Así de asertivo y decidió se mostraba Tolstói cuando abandonó su hogar y se dirigió, hace un siglo, a un monasterio del Cáucaso sin determinar, tal fue la precipitación con la que salió de su casa, después de la última discusión con Sofia. Llevamos ya cien años sin Tosltói, un siglo sin el escritor más leído que se convirtió en sabio, en santón, en el sumo sacerdote de una nueva religión. La voz del último Tosltói se alzó contra el arte individual, el conde que donó a los campesinos y al pueblo ruso todas sus ricas tierras de la región del Volga. Como Dostoievski, Ibsen o Strindberg, Tolstói supone la voz apabullante de un mensaje moral.
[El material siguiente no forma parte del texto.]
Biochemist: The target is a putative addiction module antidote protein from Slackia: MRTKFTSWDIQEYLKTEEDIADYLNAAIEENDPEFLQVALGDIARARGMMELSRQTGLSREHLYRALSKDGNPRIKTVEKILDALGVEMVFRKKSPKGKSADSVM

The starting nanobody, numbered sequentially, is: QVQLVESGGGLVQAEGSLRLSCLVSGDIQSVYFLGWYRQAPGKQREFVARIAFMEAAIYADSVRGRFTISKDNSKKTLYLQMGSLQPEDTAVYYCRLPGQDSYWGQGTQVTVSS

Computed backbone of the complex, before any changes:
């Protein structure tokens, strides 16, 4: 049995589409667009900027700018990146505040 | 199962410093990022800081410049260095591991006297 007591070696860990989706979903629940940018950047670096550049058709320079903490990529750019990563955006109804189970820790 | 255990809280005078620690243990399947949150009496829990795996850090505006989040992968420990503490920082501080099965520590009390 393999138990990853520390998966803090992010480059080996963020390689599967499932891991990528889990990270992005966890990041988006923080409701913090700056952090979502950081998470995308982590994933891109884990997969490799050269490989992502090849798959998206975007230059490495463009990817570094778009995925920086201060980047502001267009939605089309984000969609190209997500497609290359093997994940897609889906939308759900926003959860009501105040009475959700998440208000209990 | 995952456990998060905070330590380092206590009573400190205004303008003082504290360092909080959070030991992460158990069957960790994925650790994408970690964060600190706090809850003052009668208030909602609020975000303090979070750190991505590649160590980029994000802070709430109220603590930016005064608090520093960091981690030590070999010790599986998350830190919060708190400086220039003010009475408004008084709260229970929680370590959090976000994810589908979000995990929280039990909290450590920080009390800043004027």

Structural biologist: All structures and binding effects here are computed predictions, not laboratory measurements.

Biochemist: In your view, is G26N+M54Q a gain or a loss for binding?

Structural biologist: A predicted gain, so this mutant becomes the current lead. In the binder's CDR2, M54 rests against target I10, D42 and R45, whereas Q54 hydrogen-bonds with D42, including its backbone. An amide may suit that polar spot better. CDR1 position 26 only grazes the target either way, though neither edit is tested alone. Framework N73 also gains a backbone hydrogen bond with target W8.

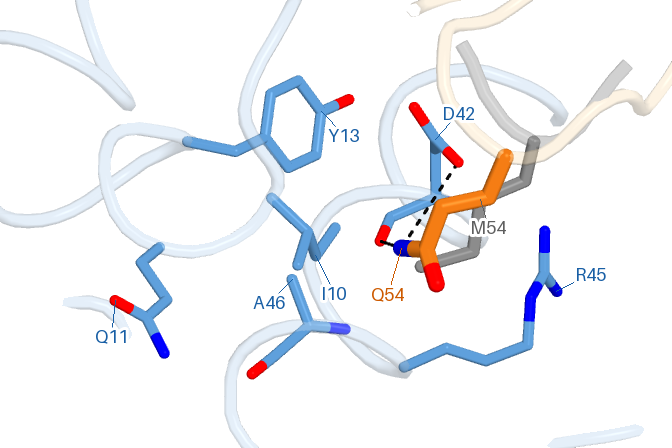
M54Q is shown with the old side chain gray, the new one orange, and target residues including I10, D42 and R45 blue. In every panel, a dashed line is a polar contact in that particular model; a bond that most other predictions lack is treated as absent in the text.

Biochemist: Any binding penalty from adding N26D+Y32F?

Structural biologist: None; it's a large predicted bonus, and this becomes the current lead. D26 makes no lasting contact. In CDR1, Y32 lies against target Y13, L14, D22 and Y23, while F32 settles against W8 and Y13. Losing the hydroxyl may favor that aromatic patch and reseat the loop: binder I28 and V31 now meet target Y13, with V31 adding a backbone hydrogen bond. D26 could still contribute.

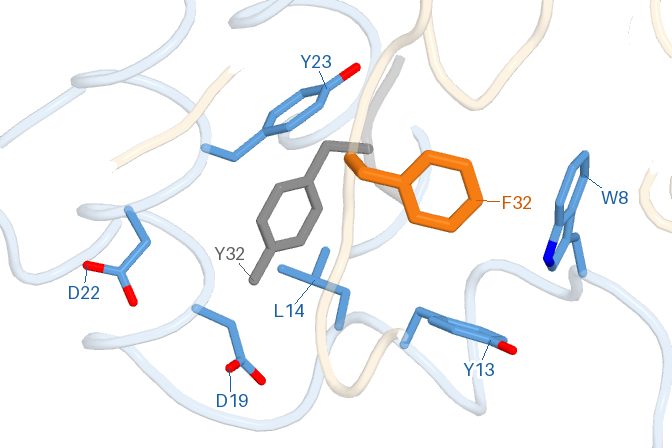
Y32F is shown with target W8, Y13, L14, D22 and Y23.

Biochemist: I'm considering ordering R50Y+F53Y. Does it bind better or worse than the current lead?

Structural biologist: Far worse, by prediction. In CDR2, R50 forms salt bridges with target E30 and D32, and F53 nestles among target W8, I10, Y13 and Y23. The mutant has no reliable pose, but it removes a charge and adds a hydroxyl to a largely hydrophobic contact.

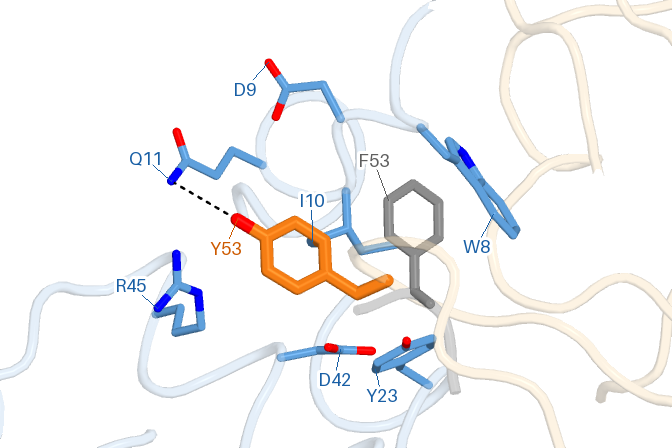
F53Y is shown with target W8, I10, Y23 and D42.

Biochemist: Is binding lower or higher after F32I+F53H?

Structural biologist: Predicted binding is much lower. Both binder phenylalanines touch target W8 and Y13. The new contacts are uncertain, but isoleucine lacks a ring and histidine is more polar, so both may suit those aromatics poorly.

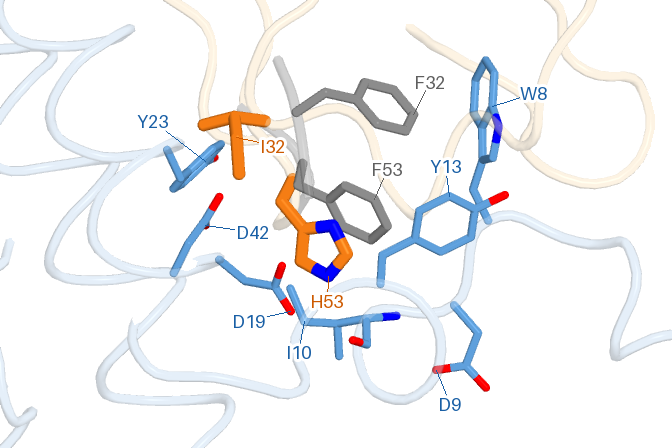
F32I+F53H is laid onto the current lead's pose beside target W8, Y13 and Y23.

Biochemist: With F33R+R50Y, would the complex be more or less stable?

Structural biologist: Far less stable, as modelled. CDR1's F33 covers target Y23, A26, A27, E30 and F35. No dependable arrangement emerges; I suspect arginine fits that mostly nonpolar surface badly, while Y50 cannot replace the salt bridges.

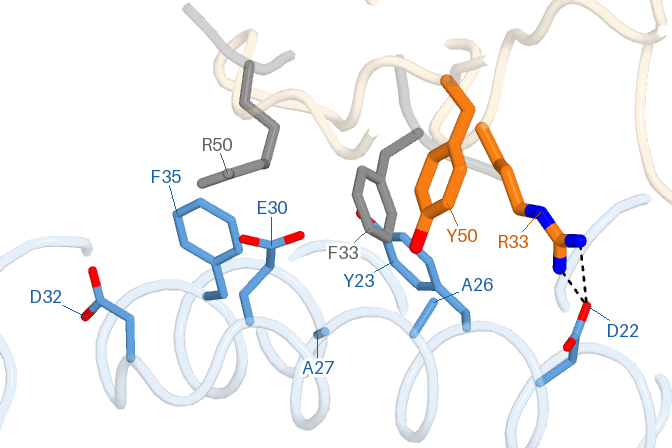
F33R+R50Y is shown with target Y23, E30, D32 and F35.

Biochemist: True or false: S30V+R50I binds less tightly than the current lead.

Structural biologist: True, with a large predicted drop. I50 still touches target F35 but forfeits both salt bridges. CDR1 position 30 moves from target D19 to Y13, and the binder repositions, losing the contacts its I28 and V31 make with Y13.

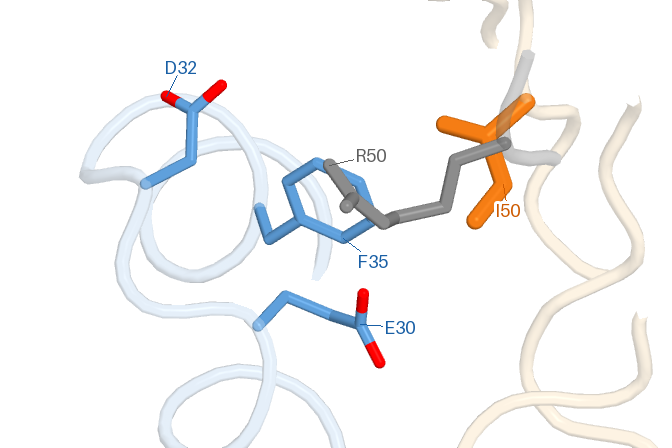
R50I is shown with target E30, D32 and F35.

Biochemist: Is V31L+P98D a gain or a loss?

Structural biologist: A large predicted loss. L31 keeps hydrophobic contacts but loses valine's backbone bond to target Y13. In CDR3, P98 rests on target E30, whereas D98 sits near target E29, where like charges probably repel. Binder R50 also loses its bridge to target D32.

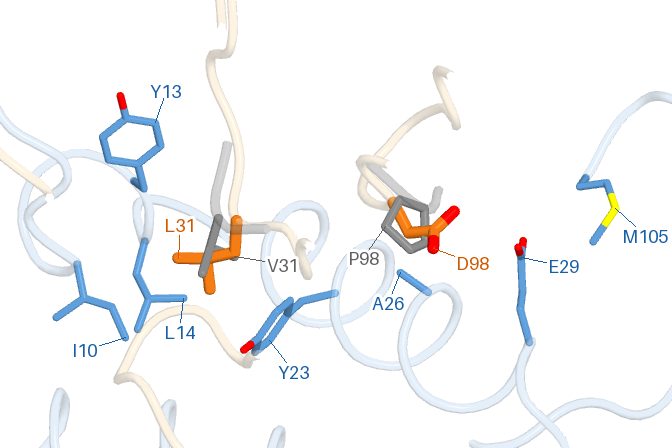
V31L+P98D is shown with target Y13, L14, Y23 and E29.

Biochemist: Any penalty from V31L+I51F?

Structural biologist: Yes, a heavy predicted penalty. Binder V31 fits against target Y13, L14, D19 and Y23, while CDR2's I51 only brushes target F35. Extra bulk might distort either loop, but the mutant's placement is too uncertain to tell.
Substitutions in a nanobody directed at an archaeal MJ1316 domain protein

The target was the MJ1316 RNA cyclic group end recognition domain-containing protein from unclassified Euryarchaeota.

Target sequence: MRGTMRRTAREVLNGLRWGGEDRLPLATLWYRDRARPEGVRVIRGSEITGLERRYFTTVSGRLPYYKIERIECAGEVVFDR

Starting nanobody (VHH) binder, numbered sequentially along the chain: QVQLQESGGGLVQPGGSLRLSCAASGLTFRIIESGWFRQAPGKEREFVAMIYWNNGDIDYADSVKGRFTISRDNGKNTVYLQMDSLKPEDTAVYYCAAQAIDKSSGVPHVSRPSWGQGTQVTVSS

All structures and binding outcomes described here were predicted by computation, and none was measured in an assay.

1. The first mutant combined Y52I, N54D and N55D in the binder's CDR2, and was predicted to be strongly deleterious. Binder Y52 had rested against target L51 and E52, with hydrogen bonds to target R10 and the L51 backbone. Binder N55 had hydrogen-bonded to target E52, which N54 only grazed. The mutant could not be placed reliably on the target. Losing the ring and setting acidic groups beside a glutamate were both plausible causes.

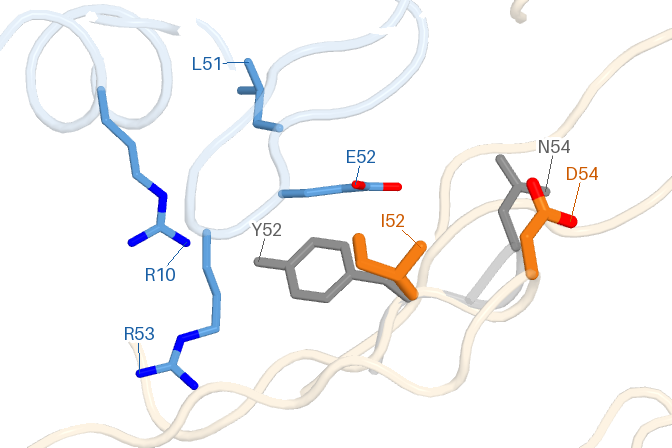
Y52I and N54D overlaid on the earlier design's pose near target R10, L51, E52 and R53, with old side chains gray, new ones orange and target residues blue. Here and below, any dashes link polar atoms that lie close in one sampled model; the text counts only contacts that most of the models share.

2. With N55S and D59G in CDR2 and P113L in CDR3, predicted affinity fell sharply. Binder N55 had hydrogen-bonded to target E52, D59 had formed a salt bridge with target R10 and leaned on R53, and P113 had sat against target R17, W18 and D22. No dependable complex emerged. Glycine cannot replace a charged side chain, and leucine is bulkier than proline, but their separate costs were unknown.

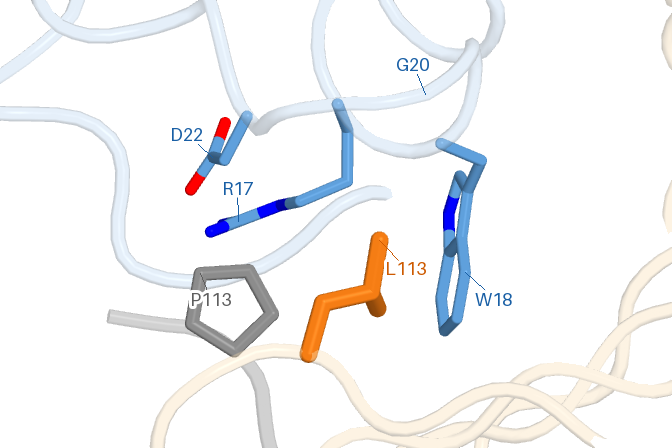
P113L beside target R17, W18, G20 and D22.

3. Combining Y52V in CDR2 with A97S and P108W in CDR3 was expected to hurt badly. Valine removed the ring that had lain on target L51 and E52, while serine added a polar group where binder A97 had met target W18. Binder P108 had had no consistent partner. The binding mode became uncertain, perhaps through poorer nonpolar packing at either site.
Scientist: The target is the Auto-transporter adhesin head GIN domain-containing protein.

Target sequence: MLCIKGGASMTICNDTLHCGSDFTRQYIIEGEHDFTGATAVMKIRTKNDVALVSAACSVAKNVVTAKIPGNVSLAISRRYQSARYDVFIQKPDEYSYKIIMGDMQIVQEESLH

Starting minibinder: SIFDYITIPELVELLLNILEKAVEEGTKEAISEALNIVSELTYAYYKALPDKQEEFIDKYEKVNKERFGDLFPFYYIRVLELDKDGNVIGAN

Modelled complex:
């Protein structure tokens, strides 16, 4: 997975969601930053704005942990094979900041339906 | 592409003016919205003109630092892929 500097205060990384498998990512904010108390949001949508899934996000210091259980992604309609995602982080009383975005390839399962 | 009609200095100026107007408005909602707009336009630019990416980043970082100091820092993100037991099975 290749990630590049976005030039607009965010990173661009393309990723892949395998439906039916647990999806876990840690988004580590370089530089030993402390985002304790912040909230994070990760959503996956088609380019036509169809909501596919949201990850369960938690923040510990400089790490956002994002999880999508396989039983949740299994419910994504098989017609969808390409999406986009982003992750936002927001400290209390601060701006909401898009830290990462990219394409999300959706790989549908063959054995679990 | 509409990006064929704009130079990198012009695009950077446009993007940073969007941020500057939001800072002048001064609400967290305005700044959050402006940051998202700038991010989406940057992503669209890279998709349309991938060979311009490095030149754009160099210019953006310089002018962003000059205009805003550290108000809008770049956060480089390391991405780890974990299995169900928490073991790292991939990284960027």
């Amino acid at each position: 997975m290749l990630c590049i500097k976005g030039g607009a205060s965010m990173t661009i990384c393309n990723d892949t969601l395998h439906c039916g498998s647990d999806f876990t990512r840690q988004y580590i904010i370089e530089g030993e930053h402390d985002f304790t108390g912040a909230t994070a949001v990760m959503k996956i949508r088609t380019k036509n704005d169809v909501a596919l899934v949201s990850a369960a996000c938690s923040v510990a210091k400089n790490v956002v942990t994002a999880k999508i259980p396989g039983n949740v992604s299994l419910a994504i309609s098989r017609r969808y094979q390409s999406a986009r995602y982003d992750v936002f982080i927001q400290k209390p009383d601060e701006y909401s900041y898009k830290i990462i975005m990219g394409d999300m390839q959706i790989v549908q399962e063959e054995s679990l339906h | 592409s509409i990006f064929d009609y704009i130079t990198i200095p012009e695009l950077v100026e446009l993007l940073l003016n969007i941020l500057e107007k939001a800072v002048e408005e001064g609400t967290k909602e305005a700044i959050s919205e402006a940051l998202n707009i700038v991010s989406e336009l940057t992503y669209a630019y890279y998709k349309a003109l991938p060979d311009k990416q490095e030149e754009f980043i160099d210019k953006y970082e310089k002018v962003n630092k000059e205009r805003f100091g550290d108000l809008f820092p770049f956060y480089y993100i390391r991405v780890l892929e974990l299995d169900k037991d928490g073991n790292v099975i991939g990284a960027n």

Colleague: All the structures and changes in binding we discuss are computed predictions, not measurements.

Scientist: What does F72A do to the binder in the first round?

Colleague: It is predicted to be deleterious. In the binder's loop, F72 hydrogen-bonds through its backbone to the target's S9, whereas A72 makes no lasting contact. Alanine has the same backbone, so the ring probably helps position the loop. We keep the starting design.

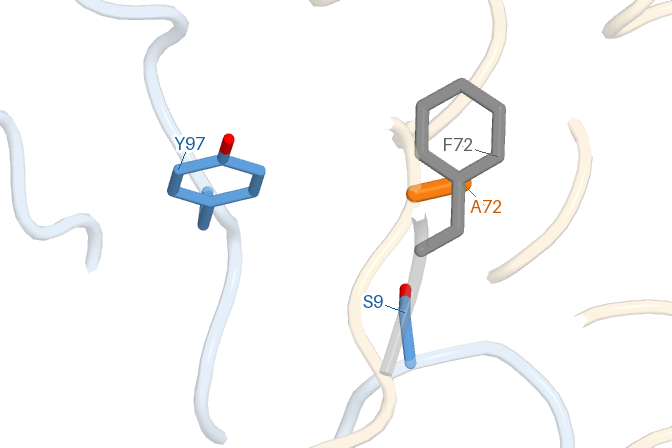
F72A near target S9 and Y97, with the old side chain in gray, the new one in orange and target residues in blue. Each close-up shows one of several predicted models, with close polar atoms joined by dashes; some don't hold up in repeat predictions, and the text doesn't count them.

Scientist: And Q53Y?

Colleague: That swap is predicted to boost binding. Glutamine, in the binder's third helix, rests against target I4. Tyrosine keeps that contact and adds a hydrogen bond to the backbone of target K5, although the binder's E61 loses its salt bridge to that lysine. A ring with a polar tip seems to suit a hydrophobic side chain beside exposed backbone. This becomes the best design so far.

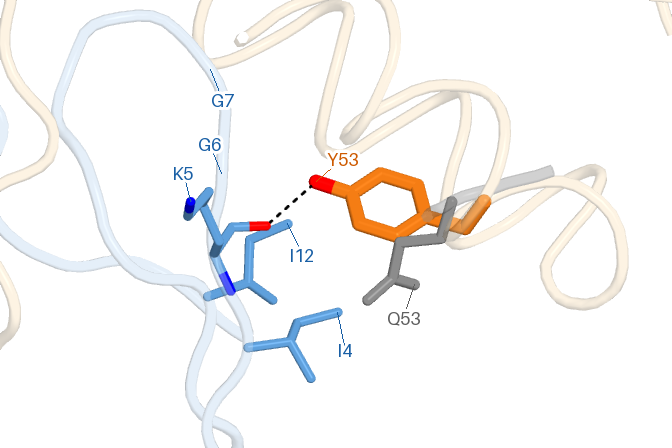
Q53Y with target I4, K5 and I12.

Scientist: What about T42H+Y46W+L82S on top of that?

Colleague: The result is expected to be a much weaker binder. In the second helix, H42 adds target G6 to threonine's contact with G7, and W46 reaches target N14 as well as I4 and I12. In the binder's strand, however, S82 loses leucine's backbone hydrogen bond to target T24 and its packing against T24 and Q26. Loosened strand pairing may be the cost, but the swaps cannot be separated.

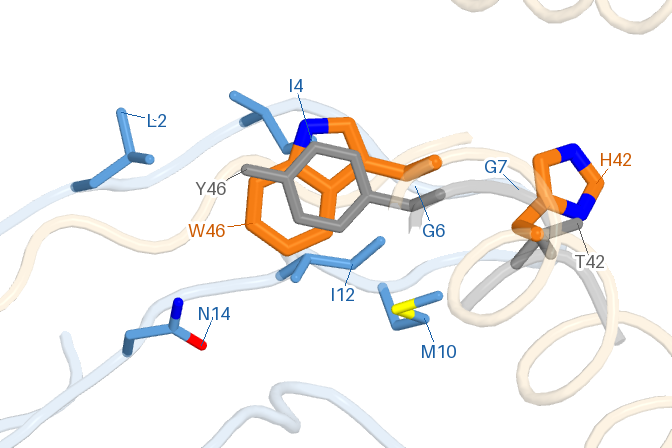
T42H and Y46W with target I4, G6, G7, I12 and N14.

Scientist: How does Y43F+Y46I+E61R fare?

“Esas ideas –escribe a su hija Tania en su última carta– que has asimilado sobre el darwinismo, la evolución y la lucha por la existencia no te explicarán el sentido de tu vida ni te darán una guía para tus actos, y una vida sin una explicación de su significado y su sentido, y sin la guía inalterable que de ella se desprende, es una existencia lamentable”. Para entender la difícil relación con Sofia, resulta imprescindible echar un vistazo, siquiera somero, a Sonata a Kreutzer, escrita a lo largo de 1889 precisamente cuando el autor de Ana Karenina estaba preso de una crisis personal que desembocó en el advenimiento de un hombre nuevo, después de destruir el inicial, el gran escribidor.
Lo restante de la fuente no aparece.